SAN JOSE, Calif.--Nvidia is making a case for the graphics processing unit, the other chip inside the PC, at the Nvision conference that opened on Monday.
In his inaugural keynote--this is first Nvision conference--Nvidia CEO Jen-Hsun Huang reminded the audience that the graphics processing unit (GPU) has come a long way. In short, the GPU has evolved from the simple fixed-function graphics accelerator (e.g., the IBM 8514 that debuted in 1987) to the modern graphics chip, a computing engine capable of almost one teraflop of processing power. (A teraflop is equal to one trillion floating point operations per second.)
Huang, responding to an email query, made it clear that the GPU is complementary to the CPU, or Central Processing Unit. "It is not about replacing the CPU at all," he said. "We don't believe that replacing the CPU is a good strategy. Supplementing the CPU is far better." Intel is the world's largest supplier of CPUs.
In the keynote, Huang cited Stanford University's Folding@home program, a distributed computing project that uses about 2.6 million PCs--for a total of 288 teraflops of computing power--to study protein folding and misfolding. This is expected to deepen researchers' understanding of diseases like Alzheimer's and cancer.
Nvidia has released a version of the Folding@home program based on its CUDA development environment using more than 24,000 GPUs. Though this number represents less than 1 percent of the total processors in the Folding@home project, it provides 1.4 petaflops of performance, or nearly five times the processing power of all the CPUs in use by Folding@home. The researchers at Stanford hope that GPUs will significantly accelerate the time to discovery for the cures for many diseases.

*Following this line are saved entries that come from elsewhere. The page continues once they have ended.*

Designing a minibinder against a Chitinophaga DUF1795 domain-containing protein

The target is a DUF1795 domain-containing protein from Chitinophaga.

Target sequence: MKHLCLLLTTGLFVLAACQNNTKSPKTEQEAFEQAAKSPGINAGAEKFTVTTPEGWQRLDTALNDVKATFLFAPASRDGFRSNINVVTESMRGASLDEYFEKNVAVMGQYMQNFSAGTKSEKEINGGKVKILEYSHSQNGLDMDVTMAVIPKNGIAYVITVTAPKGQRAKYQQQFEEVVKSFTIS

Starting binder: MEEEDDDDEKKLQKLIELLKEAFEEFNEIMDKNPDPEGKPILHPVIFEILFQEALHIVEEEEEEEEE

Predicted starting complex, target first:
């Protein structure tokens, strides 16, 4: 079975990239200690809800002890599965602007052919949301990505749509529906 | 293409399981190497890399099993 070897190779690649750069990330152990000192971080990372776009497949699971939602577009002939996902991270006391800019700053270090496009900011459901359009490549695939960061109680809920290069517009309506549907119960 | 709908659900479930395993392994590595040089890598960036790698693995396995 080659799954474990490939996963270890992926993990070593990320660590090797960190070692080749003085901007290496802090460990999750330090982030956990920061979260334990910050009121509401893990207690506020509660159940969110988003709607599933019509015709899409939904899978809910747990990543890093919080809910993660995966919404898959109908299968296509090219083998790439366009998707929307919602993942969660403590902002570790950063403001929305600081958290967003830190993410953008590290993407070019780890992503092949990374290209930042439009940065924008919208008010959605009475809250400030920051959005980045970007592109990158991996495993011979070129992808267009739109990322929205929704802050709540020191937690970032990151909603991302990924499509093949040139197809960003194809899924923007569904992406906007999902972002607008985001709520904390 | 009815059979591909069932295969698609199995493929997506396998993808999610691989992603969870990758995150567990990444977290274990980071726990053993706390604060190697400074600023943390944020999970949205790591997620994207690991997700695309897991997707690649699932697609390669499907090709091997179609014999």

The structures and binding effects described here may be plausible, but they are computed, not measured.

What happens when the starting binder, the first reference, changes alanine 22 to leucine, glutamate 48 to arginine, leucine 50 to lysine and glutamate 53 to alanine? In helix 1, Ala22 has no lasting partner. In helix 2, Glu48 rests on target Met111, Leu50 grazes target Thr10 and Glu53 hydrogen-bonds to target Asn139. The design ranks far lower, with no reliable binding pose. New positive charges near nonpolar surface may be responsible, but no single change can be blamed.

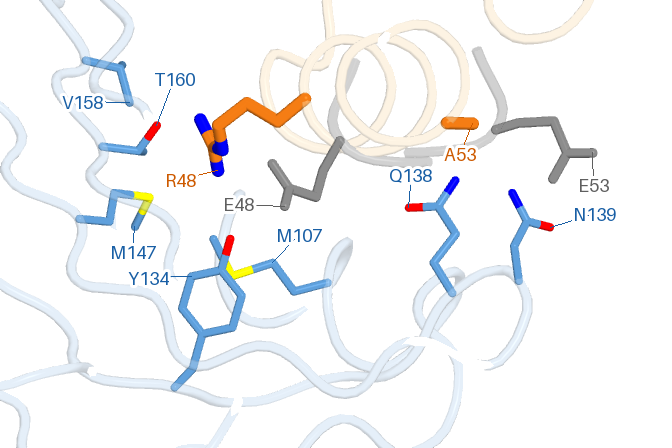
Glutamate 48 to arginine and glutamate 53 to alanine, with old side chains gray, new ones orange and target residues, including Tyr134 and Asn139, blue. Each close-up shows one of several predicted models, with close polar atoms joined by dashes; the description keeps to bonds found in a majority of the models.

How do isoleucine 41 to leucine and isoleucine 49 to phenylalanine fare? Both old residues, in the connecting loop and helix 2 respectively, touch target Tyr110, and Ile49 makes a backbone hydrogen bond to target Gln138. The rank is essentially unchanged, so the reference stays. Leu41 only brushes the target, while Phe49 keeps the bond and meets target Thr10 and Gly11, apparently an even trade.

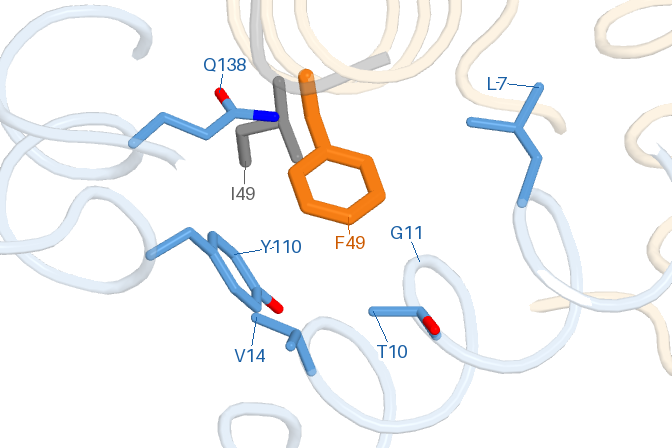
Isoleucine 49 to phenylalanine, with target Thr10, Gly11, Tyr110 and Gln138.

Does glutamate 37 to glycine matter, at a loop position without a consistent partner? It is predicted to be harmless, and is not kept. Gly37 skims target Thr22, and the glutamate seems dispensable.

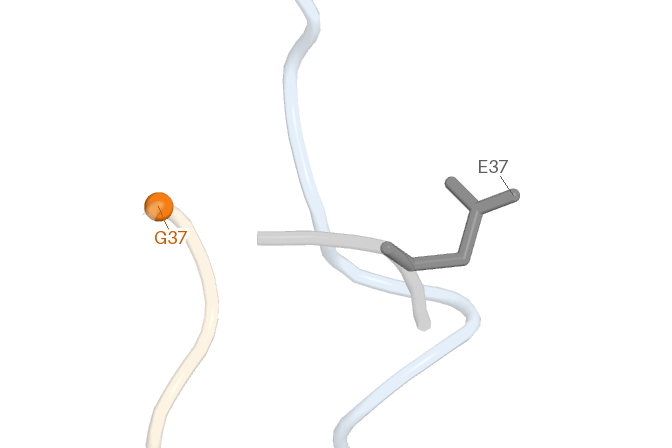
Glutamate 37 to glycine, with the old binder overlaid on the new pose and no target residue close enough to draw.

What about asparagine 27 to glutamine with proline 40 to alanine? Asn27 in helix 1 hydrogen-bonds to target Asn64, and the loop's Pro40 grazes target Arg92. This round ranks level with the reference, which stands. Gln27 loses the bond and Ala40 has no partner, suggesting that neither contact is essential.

Following this, Peter Stevenson of Realtime Technologies (RTT) gave a demo of real-time ray tracing used in auto design, in this case demonstrating a digital prototype of a new Lamborghini model. Ray tracing has been mentioned frequently by Intel over the last six months as a technique it would possibly use in the future. PC graphics technology today uses rasterization to generate images. (A discussion of ray tracing vs. rasterization here.)

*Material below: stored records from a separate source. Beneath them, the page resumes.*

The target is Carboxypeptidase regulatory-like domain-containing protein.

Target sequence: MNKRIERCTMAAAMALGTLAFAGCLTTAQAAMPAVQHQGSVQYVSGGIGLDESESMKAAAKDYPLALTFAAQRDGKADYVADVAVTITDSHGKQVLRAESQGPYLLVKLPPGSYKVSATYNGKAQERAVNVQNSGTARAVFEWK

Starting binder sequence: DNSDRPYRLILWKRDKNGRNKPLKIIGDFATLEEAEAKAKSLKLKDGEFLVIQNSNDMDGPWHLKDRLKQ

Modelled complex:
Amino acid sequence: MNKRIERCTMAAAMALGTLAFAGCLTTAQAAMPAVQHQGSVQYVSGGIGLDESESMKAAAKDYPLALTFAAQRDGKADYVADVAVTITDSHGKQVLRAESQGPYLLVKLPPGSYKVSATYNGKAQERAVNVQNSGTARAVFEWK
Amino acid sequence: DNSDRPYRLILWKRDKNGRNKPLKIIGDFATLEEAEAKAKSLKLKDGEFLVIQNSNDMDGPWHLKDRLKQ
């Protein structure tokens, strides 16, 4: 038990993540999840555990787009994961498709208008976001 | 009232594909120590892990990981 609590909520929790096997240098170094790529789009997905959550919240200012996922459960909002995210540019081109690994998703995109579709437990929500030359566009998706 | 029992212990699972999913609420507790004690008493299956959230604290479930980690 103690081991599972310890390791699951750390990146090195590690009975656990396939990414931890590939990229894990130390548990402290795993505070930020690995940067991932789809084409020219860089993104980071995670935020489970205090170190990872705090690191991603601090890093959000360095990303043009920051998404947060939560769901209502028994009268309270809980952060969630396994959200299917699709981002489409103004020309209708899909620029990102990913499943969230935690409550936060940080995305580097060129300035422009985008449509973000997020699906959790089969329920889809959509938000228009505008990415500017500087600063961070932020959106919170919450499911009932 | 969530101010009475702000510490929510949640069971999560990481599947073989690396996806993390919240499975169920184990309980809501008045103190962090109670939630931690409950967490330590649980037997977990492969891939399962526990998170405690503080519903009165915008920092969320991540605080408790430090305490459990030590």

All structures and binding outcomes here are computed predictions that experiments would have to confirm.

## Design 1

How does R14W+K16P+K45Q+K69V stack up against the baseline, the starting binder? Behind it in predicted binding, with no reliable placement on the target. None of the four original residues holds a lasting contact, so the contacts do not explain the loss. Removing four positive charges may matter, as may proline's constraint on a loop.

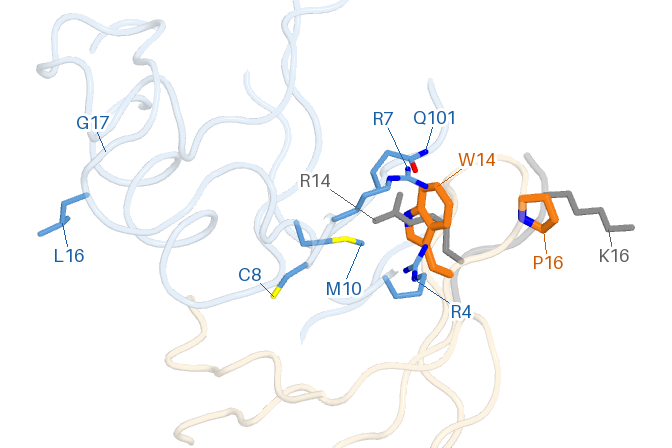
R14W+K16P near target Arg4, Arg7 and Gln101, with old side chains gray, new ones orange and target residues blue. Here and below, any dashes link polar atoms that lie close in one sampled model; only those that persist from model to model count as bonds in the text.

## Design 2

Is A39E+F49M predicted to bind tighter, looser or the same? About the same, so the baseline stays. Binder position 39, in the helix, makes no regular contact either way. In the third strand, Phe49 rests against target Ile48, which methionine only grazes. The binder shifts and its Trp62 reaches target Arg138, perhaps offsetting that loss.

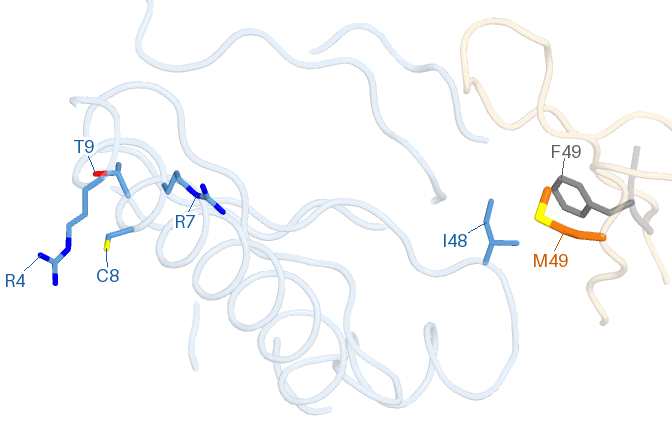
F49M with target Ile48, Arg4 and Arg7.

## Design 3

Ray tracing can render three-dimensional graphics with extremely complex light interactions, allowing the creation of transparent surfaces and shadows, for example, with stunning photorealistic results.
This demonstration was followed by Joshua Edwards of Microsoft Live Labs. He gave a demo of Photosynth, which is based on the research of Noah Snavely and Steve Seitz at the University of Washington and Richard Szeliski of Microsoft Research. Photosynth uses dozens or hundreds photos of a place to reconstruct a 3D model and then displays a 360-degree perspective of the location.

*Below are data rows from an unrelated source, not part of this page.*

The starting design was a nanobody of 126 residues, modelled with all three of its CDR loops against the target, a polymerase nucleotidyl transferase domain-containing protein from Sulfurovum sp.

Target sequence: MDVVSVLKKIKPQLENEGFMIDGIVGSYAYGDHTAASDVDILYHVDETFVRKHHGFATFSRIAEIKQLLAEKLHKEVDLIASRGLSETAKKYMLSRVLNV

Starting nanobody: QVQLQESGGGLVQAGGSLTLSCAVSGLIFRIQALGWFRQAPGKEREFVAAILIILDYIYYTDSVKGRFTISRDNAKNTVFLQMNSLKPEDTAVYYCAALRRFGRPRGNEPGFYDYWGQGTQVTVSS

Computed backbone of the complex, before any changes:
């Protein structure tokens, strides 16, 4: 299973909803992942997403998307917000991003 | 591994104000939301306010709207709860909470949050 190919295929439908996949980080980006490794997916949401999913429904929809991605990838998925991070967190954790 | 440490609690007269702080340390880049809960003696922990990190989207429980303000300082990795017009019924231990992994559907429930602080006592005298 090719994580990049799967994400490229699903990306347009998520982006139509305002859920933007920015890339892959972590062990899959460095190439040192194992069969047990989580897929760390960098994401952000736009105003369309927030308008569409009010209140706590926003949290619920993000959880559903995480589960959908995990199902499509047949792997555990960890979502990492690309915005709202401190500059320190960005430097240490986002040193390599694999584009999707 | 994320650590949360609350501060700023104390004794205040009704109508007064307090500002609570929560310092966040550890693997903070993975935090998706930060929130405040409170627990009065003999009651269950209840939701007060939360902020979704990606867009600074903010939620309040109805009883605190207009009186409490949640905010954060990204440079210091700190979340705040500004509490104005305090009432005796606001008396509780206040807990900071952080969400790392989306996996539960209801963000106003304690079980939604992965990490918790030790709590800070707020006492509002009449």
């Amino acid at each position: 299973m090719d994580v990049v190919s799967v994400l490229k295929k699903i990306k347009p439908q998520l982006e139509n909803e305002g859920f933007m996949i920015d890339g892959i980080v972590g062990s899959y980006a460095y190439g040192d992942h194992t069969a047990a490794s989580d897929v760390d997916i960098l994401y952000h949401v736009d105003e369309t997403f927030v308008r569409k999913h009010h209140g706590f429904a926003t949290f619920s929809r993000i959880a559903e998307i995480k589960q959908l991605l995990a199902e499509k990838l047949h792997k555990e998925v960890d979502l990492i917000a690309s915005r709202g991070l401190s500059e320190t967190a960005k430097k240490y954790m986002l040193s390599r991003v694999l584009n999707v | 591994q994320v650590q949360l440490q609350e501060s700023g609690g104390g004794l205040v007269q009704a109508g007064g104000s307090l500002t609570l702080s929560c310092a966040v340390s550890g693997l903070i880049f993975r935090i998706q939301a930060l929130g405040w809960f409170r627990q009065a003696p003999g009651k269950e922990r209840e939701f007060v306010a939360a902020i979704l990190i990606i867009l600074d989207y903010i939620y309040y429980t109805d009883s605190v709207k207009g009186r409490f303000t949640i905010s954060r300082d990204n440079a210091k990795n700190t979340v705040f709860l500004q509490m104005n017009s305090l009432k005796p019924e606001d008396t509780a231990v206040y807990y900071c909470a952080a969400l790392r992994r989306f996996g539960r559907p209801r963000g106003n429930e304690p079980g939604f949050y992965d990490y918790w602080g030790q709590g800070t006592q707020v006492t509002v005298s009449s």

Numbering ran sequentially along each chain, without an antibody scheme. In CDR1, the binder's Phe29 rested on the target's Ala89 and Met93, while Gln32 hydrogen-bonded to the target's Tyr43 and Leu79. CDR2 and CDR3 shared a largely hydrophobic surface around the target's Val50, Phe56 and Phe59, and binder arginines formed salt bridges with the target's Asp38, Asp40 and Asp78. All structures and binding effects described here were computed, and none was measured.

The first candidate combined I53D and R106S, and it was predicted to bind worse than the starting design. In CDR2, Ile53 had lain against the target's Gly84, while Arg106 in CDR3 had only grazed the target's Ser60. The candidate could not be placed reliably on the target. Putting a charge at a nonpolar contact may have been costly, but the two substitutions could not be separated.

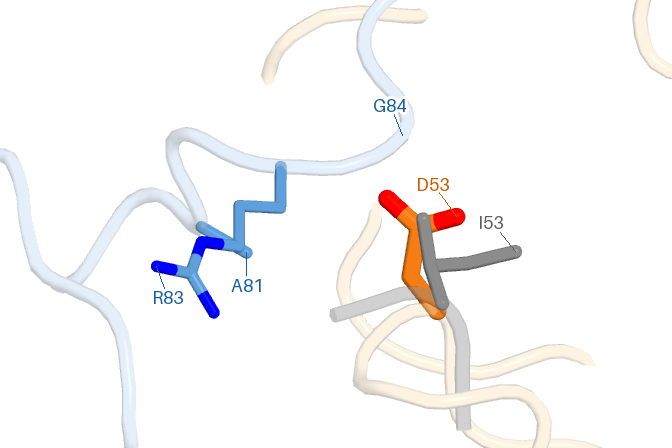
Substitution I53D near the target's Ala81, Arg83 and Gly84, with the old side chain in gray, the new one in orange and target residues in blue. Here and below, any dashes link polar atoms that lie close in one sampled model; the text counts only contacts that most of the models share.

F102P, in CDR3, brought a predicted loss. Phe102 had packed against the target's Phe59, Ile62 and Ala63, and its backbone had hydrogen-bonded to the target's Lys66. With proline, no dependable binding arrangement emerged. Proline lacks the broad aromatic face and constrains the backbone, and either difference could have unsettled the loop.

Edwards showed how a series of photographs can be combined to create an interactive view of Stonehenge and the National Archive building.
Later, Huang showcased a technology getting a lot of buzz--3D stereoscopic graphics. (At the Intel Developer Forum last week, Intel announced a deal with DreamWorks Animation to enhance 3D cinema and bring 3D to TVs and other devices, which the two companies branded Intru3D.) The 3D stereoscopic demo showed 3D stereo clips from Nvidia's Medusa demo and Age of Empires.
Next up was Jeff Han of Perceptive Pixel. (Han's touch screen technology has been featured as the "Magic Wall" on CNN's Election Center coverage.) Han demonstrated his company's multitouch user interface technology using a 100-inch multitouch display, giving the audience a taste of what the UI of the future could become. Han said the current bottleneck to multi-user computing are antiquated input devices like the mouse. Han and Huang were able to simultaneously interact with one display, moving things around the screen and calling up objects with simple hand motions.
Initial applications are limited to military and high-end design, but the technology will trickle down into enterprise and home computing. (Microsoft Surface is an analogous example of this type of user interface.)